New fragments must align with current architecture and not duplicate the logic that has already been implemented. The cheaper the generation, the easier it is to produce large volumes of material without sufficient quality control.
Systems perspective and consequence analysis
AI increases the number of possible solutions. Hence, the role of a systemic view (understanding interrelationships, dependencies, and constraints) is growing. Speed of response becomes less important than the ability to evaluate consequences.
Integration as a structured process
For users, integration becomes a separate skill. This does not necessarily mean complex automation via API. It can be a well-thought-out workflow.
For example:
- Analyzing requirements
- Forming user stories
- Refining acceptance criteria
- Identifying risks
- Preparing test cases
AI may assist at every stage, but the structure of the stages is defined by humans. Without structured integration, AI usage becomes fragmented experimentation rather than operational leverage.
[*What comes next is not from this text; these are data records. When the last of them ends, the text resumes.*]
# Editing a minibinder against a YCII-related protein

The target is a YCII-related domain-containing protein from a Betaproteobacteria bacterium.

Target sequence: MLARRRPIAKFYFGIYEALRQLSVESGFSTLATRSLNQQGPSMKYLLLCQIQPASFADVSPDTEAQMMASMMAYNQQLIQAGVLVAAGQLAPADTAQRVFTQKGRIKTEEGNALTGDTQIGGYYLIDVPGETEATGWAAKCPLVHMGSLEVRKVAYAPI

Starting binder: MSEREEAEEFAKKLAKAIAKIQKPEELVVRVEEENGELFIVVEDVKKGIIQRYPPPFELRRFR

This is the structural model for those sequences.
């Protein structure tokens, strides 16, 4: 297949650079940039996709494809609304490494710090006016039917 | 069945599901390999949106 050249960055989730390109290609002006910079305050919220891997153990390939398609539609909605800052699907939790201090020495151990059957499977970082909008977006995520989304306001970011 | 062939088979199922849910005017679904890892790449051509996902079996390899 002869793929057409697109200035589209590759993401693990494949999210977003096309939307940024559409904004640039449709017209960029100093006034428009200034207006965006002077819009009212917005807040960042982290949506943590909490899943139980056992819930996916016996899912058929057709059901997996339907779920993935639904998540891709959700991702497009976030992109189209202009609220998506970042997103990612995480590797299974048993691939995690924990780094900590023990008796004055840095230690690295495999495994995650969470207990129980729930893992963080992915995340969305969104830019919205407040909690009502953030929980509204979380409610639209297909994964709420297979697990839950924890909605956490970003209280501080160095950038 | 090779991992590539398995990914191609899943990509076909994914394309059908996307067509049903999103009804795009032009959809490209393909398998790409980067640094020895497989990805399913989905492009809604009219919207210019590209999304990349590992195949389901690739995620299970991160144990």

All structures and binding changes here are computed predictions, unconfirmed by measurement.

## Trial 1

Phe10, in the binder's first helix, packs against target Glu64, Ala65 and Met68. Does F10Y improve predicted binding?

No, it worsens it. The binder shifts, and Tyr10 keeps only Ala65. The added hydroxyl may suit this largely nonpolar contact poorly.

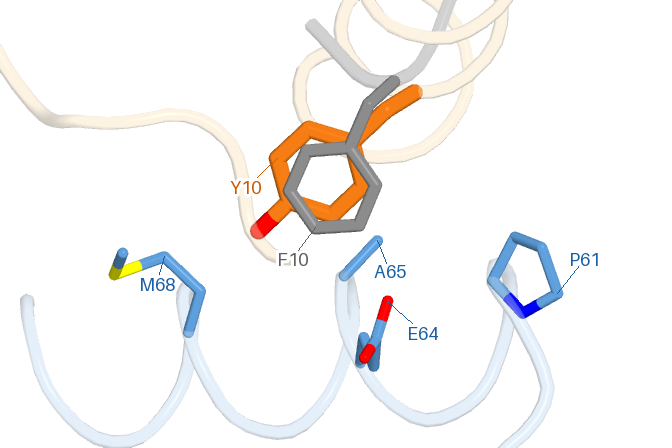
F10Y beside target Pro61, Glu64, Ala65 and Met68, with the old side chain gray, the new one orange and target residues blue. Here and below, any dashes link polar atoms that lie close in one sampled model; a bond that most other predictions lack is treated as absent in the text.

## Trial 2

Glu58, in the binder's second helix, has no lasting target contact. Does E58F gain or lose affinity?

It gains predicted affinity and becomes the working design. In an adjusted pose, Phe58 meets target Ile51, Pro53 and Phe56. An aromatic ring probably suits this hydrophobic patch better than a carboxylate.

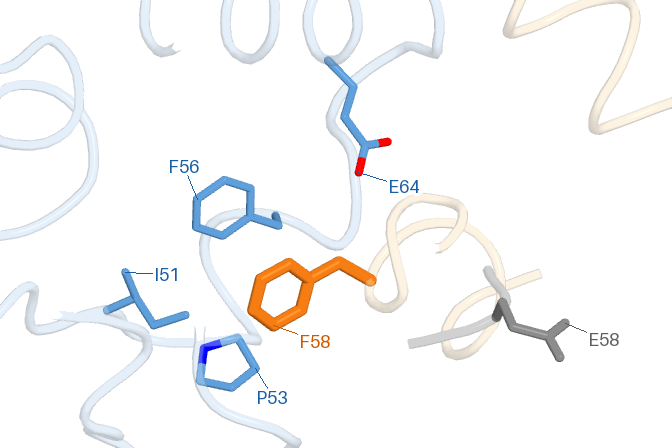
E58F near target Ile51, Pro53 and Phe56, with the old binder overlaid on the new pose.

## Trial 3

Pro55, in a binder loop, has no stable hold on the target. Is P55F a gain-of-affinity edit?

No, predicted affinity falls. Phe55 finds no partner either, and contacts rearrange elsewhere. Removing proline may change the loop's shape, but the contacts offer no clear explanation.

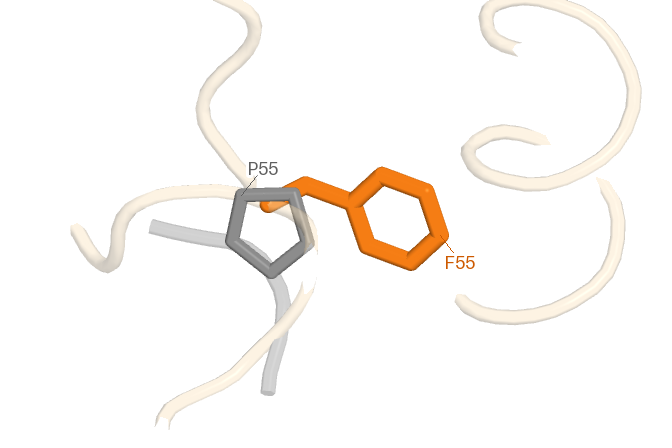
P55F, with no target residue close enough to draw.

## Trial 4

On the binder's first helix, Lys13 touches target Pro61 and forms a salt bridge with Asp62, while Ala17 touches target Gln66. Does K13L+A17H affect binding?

Responsibility and decision ownership
Another aspect is responsibility. The model can offer a solution, but the legal, technical, and reputational consequences remain with the specialist.
Remember that the easier creation becomes, the higher the standard of oversight must rise. Fast output does not automatically equal business value.
Market Expansion or Market Overheating?
In an environment of cheap generation, two macro-scenarios are possible:
- Expansion with new ideas and directions.
- Overproduction with excessive solutions and declining differentiation.
A specialist who understands why a product exists and what problem it solves is in a more stable position. AI does not replace professionals. It raises the level of thinking required from them.
From Executor to Structural Shaper
Each of the skills described performs a specific function.
- Clearly formulating the task reduces the risk of creating solutions that do not initially correspond to the real problem.
- Checking the result helps to distinguish a convincingly formulated answer from a correct one.
- Architectural thinking allows you to consider the impact of new solutions on the entire system, not just on a separate fragment of it.
- A systematic perspective helps you see the interrelationships and consequences of changes.
- Integration turns the use of AI into a structured process, rather than a set of disparate actions.
- Responsibility keeps the specialist in the role of the one who makes the final decisions.
These skills do more than just increase personal effectiveness. They determine whether a specialist will remain simply a faster performer or become someone who changes the very structure of work. In the first case, AI reduces the number of participants in the process. In the second, it creates new roles and directions.